While bariatric surgery has long been associated with reducing cardiovascular disease and death in patients with obesity, the research team set out to explore whether the same held true for patients with NAFLD. Their study was published in the Journal of the American Medical Association Network Open.
“NAFLD is one of the most common causes of liver disease in the United States,” said Singh, associate professor and director of bariatric endoscopy in the WVU School of Medicine. “The global prevalence of NAFLD has reached 25% and is projected to be more than 33% by 2030. NAFLD is closely associated with obesity and metabolic syndrome, and it can lead to various complications, such as liver cirrhosis, cancer and cardiovascular diseases.
“Our study provides critical data about the impact of bariatric surgery on patients with NAFLD and supports its use as a therapeutic modality to improve clinical outcomes.”
As the name implies, NAFLD is a buildup of fat in the liver not related to heavy alcohol use.
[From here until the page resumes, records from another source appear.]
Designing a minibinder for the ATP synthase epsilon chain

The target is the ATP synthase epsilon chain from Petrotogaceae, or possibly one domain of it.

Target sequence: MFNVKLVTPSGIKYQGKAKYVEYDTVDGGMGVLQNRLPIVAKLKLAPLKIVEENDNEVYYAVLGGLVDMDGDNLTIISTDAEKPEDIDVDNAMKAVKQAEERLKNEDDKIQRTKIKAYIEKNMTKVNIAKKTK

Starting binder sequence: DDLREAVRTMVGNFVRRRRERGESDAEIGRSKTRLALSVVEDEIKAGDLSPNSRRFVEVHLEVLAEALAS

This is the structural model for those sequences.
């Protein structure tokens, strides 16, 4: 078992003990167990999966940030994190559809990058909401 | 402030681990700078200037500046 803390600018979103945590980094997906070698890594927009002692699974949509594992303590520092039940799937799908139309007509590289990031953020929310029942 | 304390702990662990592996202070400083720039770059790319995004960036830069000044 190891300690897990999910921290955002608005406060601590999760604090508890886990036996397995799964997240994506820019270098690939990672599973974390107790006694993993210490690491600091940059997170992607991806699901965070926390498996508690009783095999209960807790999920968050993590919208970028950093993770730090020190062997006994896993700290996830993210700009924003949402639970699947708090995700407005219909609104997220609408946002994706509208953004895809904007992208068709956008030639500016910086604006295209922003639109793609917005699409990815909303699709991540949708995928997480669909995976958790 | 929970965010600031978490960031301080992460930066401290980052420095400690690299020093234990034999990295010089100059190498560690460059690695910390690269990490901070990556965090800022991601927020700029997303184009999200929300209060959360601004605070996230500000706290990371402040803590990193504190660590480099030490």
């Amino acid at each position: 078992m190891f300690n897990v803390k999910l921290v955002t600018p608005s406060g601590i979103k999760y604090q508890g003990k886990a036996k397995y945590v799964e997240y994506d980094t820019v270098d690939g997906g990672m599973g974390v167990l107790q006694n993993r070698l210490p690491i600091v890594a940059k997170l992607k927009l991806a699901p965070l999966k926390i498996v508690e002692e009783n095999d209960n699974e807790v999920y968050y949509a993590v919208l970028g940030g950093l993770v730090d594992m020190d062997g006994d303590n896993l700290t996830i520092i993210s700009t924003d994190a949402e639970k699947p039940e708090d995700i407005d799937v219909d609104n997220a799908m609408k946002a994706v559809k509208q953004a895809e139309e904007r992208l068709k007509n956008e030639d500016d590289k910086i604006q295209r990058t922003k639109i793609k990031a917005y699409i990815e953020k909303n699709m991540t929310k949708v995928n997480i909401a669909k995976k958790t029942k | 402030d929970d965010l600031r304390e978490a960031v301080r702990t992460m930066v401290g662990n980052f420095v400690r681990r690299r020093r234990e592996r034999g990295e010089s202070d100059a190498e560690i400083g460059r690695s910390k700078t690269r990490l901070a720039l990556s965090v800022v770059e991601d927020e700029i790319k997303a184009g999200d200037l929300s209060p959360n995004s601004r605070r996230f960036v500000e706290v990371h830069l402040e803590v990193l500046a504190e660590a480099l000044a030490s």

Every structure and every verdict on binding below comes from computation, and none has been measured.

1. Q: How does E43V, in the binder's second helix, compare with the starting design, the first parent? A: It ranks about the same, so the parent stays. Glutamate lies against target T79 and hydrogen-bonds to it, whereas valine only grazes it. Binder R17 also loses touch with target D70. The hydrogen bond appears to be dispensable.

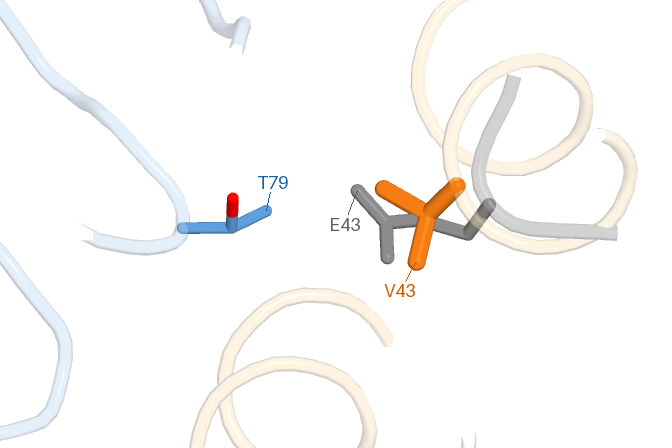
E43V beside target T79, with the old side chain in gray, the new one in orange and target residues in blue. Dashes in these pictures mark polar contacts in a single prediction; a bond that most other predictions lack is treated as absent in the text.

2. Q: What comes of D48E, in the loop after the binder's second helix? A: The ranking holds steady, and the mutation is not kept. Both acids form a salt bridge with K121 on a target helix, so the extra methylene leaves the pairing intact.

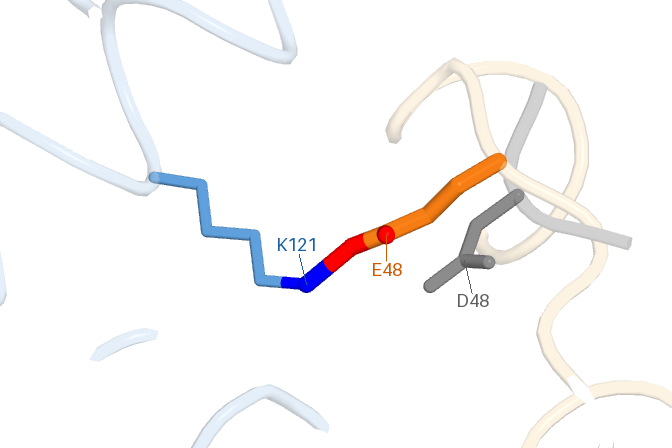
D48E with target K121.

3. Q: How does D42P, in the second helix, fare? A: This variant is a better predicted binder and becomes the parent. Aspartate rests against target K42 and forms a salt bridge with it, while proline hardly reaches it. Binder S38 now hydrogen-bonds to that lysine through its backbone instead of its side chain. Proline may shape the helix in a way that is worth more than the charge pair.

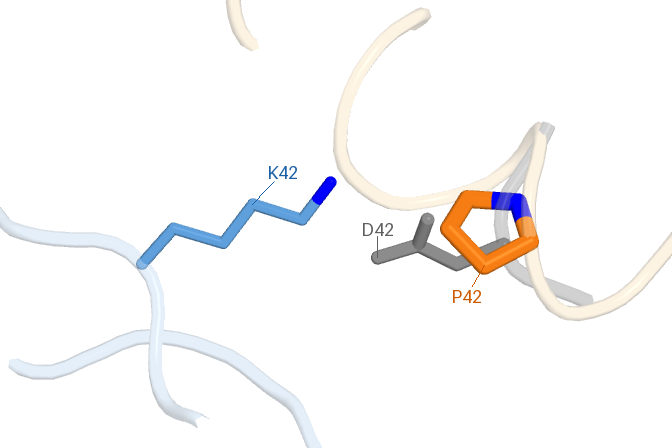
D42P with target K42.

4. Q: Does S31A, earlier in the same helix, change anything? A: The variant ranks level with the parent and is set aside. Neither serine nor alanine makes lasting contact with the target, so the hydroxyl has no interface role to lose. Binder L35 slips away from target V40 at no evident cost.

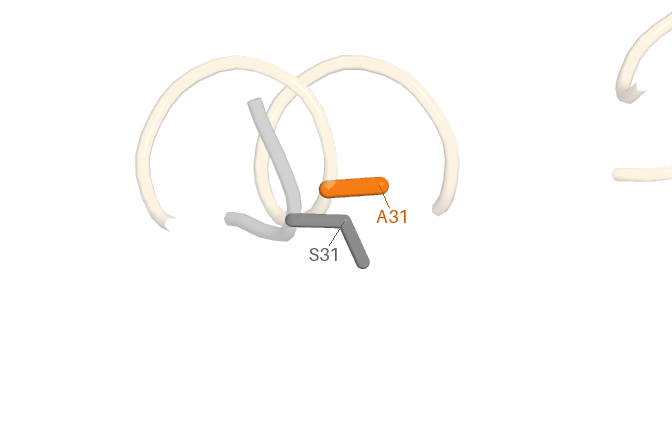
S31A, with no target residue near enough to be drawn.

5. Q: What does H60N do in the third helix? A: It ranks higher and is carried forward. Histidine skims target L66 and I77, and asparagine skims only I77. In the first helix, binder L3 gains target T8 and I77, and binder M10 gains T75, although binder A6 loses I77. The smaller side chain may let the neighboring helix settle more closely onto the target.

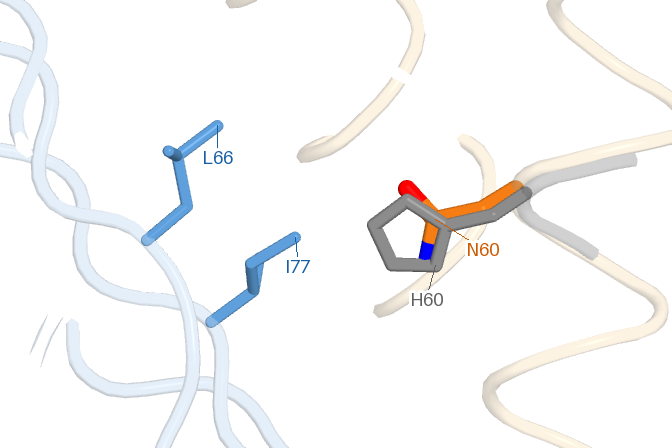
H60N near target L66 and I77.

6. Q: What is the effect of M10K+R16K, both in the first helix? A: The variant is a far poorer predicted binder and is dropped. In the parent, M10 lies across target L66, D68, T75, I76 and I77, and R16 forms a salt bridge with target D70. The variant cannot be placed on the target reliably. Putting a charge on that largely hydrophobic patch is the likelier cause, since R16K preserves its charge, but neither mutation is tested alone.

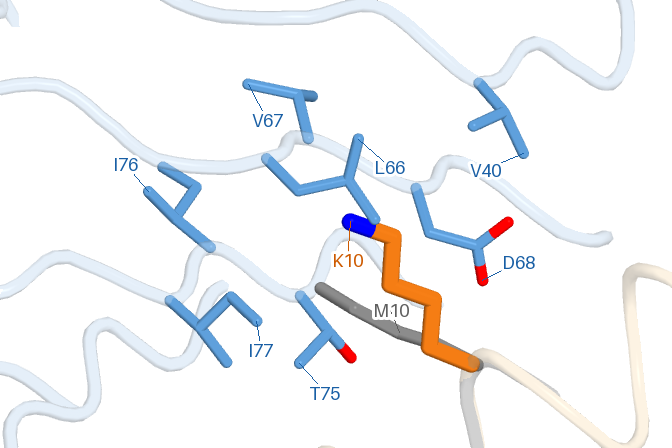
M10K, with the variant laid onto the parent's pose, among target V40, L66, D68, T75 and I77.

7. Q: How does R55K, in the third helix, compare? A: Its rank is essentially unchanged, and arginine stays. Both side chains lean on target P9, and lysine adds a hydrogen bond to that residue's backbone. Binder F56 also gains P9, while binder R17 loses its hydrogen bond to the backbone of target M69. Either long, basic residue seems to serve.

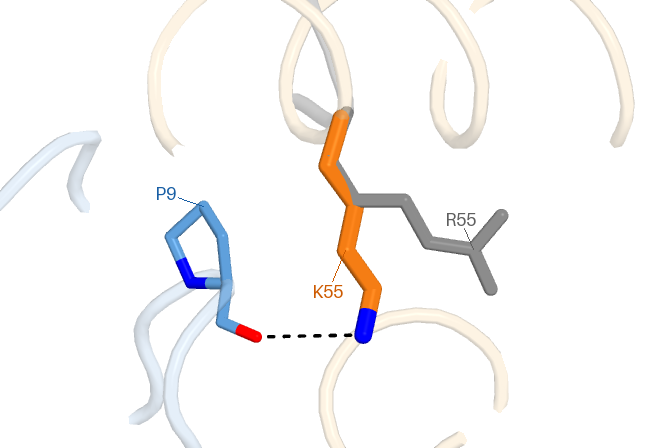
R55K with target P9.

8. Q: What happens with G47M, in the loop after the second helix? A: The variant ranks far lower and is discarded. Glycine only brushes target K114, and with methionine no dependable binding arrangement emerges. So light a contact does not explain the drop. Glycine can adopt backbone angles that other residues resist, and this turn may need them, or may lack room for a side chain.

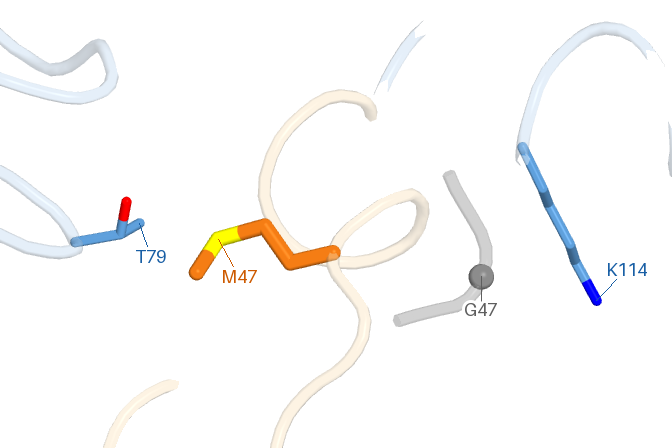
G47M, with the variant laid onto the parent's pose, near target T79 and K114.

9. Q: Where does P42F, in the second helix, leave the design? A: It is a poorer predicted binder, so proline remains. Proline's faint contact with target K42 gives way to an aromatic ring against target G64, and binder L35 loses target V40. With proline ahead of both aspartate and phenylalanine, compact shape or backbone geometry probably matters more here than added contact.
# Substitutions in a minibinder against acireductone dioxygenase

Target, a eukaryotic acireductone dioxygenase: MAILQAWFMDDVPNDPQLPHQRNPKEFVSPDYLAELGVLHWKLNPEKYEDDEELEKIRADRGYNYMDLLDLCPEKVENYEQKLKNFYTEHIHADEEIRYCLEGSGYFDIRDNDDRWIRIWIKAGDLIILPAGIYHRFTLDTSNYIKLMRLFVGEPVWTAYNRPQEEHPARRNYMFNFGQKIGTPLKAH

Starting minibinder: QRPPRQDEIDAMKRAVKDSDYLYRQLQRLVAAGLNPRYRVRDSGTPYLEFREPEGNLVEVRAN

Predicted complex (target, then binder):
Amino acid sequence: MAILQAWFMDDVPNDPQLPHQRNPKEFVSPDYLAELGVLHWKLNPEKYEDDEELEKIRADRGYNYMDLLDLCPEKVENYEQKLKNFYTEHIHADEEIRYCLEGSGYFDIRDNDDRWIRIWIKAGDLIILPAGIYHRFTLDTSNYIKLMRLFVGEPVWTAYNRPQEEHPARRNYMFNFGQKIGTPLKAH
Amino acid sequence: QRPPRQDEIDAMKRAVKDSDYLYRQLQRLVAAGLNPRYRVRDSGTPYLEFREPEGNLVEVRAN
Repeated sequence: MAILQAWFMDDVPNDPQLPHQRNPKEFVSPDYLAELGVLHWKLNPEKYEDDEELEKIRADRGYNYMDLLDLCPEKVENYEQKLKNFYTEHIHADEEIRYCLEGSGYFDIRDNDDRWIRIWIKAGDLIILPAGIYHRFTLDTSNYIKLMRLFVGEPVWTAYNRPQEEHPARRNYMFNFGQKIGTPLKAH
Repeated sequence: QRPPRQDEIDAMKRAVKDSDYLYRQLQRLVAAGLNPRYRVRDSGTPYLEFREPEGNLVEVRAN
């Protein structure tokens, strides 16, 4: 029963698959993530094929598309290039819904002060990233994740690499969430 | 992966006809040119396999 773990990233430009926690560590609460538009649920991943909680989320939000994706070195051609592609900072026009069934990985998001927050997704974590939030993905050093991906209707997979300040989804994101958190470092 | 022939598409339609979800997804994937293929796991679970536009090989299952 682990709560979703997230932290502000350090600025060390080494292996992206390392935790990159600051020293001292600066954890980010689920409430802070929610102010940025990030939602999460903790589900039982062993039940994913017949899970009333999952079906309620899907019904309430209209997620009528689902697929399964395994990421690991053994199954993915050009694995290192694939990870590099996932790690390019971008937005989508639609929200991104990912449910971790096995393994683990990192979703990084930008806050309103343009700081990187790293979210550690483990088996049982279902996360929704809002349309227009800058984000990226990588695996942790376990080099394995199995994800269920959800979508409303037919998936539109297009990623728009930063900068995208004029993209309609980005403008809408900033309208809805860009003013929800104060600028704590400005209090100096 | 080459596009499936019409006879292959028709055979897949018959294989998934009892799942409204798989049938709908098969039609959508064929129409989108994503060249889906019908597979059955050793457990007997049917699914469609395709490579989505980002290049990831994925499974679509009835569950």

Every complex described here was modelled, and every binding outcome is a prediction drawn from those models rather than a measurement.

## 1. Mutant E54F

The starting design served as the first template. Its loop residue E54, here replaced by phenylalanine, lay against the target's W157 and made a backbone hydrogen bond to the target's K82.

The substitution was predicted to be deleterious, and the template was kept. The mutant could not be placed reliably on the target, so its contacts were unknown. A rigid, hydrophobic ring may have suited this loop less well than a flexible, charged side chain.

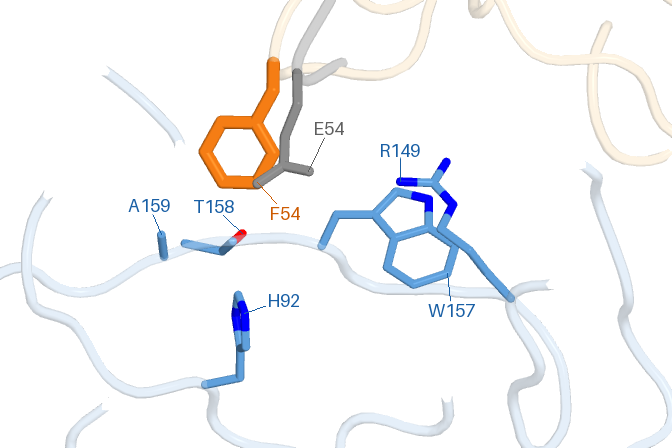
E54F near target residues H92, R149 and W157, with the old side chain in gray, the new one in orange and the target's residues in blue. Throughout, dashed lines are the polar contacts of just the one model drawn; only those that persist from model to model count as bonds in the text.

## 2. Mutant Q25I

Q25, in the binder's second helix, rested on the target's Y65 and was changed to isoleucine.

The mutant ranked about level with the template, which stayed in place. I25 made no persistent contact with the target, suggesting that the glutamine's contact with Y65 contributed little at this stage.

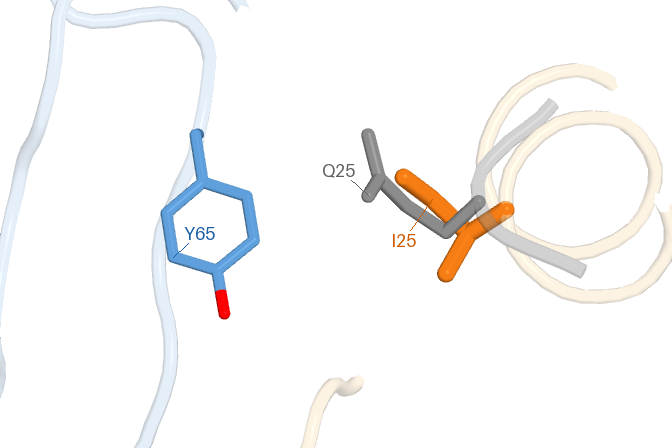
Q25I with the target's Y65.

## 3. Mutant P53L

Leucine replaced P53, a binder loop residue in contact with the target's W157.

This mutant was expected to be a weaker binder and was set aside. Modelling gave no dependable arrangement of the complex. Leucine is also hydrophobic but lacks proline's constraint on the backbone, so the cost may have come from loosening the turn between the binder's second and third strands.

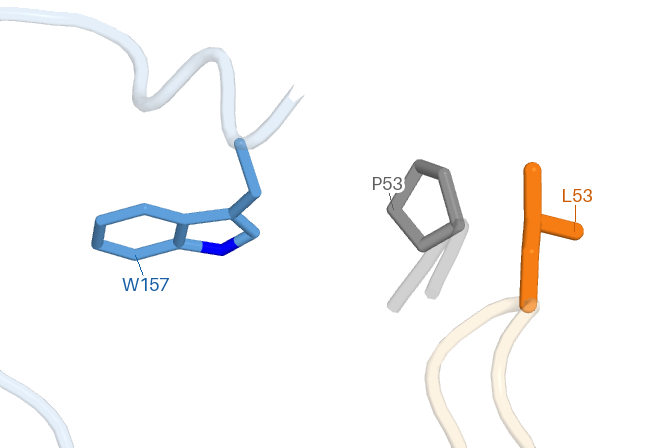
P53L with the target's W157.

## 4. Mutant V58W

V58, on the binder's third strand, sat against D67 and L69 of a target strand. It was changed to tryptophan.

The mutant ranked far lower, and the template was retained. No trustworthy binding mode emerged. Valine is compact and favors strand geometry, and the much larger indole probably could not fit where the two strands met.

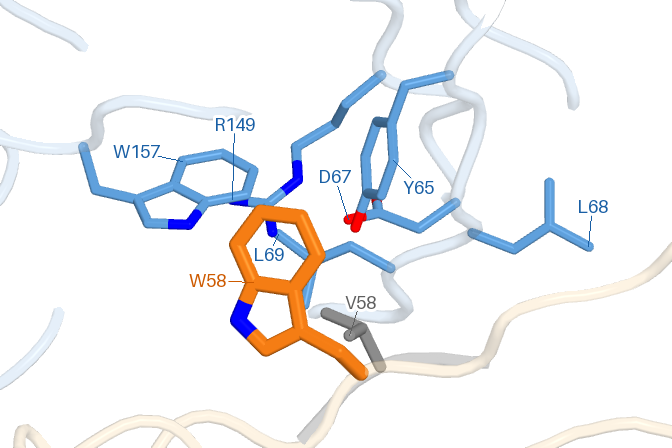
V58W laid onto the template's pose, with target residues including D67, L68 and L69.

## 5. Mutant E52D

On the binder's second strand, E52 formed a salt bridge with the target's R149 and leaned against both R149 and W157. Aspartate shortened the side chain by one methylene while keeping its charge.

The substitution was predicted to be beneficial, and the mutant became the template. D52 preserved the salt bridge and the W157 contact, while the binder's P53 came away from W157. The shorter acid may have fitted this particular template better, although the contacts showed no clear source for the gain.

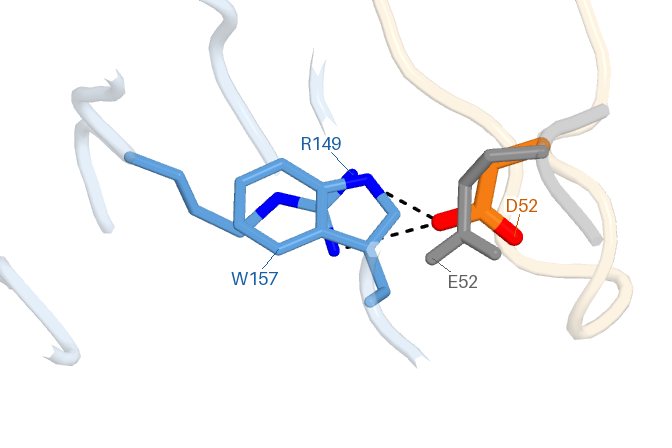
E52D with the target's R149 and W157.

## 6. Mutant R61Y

While the cause is unknown, researchers say it is more common in people who are obese, have type 2 diabetes, high blood pressure or high levels of fats such as cholesterol and triglycerides in their blood. People who are middle age or older are at a higher risk, although children can get the disease.
Currently, no specific medications are approved to treat NAFLD, and lifestyle changes aimed at weight loss remain the main treatment. Singh’s new research points to bariatric procedures as a viable option.
“Obesity is a significant risk factor for cardiovascular disease, one of the leading worldwide mortality causes,” Singh said. “Bariatric surgery is an effective weight-loss intervention in patients with obesity.”
Different types of the minimally invasive procedure are in practice, all which modify the stomach and intestines so the patient has an increased feeling of fullness and therefore takes in less food.
The study included patients who received either Roux-en-Y gastric bypass or sleeve gastrectomy. Patients with a history of gastric banding and other less common bariatric procedures were excluded. Roux-en-Y, referred to as gastric bypass, is the most common procedure and involves dividing the stomach in two — a smaller, egg-sized portion to store food and a larger portion that is bypassed and no longer stores or digests food. The small intestine is also divided and connected to each new portion of the stomach. In sleeve gastrectomy, approximately 80% of the stomach is removed reducing the amount of food, liquid and calories that are consumed.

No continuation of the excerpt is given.